There seems little chance the women in the photos could have imagined a future where they'd be looking at these fresh faces 80 years later, on a hot July day over lunch in a Burnsville restaurant.
But there they were, all three now 101 years old: Virginia Goering of New Hope, Vera Sims of Waterville and her twin sister, Viva Froemming of Isanti, long-ago graduates of Alexandria High School (classes of '40 and '41).
They became friends and stayed in touch over the decades, their get-togethers and bridge games ebbing and flowing around marriages, babies and aging.
"Look how we had our hair curled," Virginia said.
"You look more like your mother every day," Vera told Virginia, glancing up from one photo.
Of course they couldn't have foreseen it. Mainly because in 1950, the first year for which there are even reliable estimates, there were only about 2,300 centenarians in the whole United States. Thanks to medical advances at both ends of the life cycle, average life expectancy (at birth) expanded by three decades during the 20th century to the current 77.5 years.
Nowadays the odds of living a century are about 10 times higher, and though estimates vary there are more than 100,000 centenarians in the country. Virginia's husband was one of them, in fact, until he died last year at 102. The centenarian population is expected to more than quadruple over the next 30 years.
As for the chances of three friends from the same small town all living more than a century while staying in touch, well, you'd have to ask a really good mathematician.
"Vera, did you used to go with him?" Virginia asked, pointing to a photo.
The friends sat at one end of a long table in a bar and grill near Burnsville Mall, as family members — four daughters, one granddaughter and a sister-in-law — filled the rest of the table, chatting about families, weddings, siblings, hometowns.
The restaurant, whose interior signaled its gravitas with brick and dark wood and a wall full of wine bottles, was the kind of place people might gather to celebrate something. The kind of place that, when these friends were young, wouldn't have existed in Burnsville, which at the time was unincorporated farmland.
They ate slices of a what is now considered Americans' favorite food but that, back when they were in high school, few Minnesotans had ever even heard of — pizza.ÂÂ
The three now live in assisted living centers or with relatives. One has hearing and eyesight problems. One has memory issues. One spends winters in Arizona, where she lives on her own.
"Do you still play bridge?" someone asked Vera.
"You bet — three times a week," Vera said.
Together, the friends flipped through the heavy leather-bound photo album, its pages filled with snapshots held in photo corners. A fourth close friend, Charlotte, died about 20 years ago. And, of course, most, or perhaps all, of the other people in the photographs are long gone, too.
Virginia and Vera tried to remember the names of a few. Viva looked on, smiling but mostly quiet.
"Oh, there's Wally!" Virginia said. "Right? That's Wally."
"That's Squints and me," Vera said of a different photo.

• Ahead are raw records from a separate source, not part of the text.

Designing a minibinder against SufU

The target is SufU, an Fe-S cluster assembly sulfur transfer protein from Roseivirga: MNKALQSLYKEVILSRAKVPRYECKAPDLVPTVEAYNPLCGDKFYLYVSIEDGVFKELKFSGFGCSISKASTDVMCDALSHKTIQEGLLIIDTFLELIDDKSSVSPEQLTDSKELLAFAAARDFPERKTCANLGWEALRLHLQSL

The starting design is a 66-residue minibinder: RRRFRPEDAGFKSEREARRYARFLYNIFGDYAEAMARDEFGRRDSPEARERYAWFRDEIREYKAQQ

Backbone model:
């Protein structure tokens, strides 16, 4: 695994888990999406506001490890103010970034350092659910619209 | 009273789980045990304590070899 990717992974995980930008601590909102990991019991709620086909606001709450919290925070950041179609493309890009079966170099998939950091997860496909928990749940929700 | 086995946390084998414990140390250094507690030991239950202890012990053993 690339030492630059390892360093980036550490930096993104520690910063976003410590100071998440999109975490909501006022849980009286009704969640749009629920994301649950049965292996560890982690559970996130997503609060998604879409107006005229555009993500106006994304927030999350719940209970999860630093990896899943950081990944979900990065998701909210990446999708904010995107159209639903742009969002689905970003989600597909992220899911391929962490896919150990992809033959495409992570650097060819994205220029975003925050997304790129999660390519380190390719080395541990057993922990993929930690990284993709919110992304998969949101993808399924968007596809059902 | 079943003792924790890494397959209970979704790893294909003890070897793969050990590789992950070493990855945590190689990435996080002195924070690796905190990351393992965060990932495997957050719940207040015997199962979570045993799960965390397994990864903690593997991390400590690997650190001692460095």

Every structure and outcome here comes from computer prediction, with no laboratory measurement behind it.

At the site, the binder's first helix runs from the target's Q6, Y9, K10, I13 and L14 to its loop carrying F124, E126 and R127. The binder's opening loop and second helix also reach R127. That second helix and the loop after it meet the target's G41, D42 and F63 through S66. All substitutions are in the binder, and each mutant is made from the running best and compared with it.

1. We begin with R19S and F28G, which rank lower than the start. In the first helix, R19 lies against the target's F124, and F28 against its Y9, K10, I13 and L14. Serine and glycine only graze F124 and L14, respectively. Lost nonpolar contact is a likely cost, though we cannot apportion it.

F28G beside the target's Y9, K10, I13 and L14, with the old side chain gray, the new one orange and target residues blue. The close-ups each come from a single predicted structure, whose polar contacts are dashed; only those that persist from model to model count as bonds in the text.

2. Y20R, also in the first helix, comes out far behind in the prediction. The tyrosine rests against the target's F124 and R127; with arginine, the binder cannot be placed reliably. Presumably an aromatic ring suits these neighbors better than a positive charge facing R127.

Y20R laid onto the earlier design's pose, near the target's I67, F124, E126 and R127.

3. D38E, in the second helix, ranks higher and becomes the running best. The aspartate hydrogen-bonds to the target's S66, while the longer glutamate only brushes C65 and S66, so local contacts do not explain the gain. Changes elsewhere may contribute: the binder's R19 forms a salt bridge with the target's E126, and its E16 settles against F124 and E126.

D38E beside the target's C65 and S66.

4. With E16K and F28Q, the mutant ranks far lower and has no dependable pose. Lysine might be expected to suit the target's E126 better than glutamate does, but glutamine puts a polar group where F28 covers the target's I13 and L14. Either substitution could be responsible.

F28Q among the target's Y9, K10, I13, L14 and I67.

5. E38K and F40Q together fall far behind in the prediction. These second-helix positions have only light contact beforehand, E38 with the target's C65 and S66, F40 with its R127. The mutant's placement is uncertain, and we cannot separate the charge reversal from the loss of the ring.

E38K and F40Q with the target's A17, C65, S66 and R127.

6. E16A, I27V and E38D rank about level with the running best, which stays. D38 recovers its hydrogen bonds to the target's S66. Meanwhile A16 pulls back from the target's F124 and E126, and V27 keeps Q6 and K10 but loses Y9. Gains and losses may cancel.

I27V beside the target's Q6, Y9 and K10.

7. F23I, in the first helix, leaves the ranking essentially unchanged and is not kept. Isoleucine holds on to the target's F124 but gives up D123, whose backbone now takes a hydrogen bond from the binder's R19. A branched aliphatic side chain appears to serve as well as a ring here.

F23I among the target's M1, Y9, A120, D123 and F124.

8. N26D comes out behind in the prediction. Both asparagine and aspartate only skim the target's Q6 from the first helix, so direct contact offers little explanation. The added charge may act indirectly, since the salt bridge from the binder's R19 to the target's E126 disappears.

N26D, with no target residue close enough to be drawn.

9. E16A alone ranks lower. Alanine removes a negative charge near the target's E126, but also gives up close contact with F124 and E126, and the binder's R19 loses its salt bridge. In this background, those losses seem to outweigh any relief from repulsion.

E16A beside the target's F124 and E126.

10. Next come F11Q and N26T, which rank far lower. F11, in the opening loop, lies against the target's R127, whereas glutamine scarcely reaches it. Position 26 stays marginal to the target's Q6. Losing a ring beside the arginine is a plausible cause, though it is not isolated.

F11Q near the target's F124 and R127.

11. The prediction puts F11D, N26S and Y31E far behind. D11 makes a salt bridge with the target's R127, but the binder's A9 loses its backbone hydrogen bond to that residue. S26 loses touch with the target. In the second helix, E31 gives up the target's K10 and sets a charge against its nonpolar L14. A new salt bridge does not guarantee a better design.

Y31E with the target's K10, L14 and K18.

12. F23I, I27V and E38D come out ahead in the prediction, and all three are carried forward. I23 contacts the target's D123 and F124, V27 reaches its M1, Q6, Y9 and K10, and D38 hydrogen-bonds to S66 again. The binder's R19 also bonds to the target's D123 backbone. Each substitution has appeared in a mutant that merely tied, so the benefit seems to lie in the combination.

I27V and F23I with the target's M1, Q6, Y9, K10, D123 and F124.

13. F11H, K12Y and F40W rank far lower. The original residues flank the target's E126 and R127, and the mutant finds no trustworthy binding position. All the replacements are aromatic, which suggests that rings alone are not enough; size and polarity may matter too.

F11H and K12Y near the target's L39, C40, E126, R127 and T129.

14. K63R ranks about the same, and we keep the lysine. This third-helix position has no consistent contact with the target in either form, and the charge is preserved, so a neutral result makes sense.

Everybody had a nickname back then, she said. One young man was called "Dopey," like one of the seven dwarves. Disney's animated "Snow White" came out a few years before they left high school.
They reminisced about old boyfriends and proms, about trips to a lake cabin, about how their husbands all went to fight in World War II.
Their waitress came by, refilling coffee cups. "I like that you're doing this," she said. "It's so cool."
"When you get to be 101, you've got to do something," Virginia replied.
So what did they used to do for fun, back in the day?
"Oh, we went to all the football games, baseball games..." Vera said. Her voice trailed off.
She paused for a moment, remembering the good times 80 years ago.
"And we danced," she said. "Oh, we danced."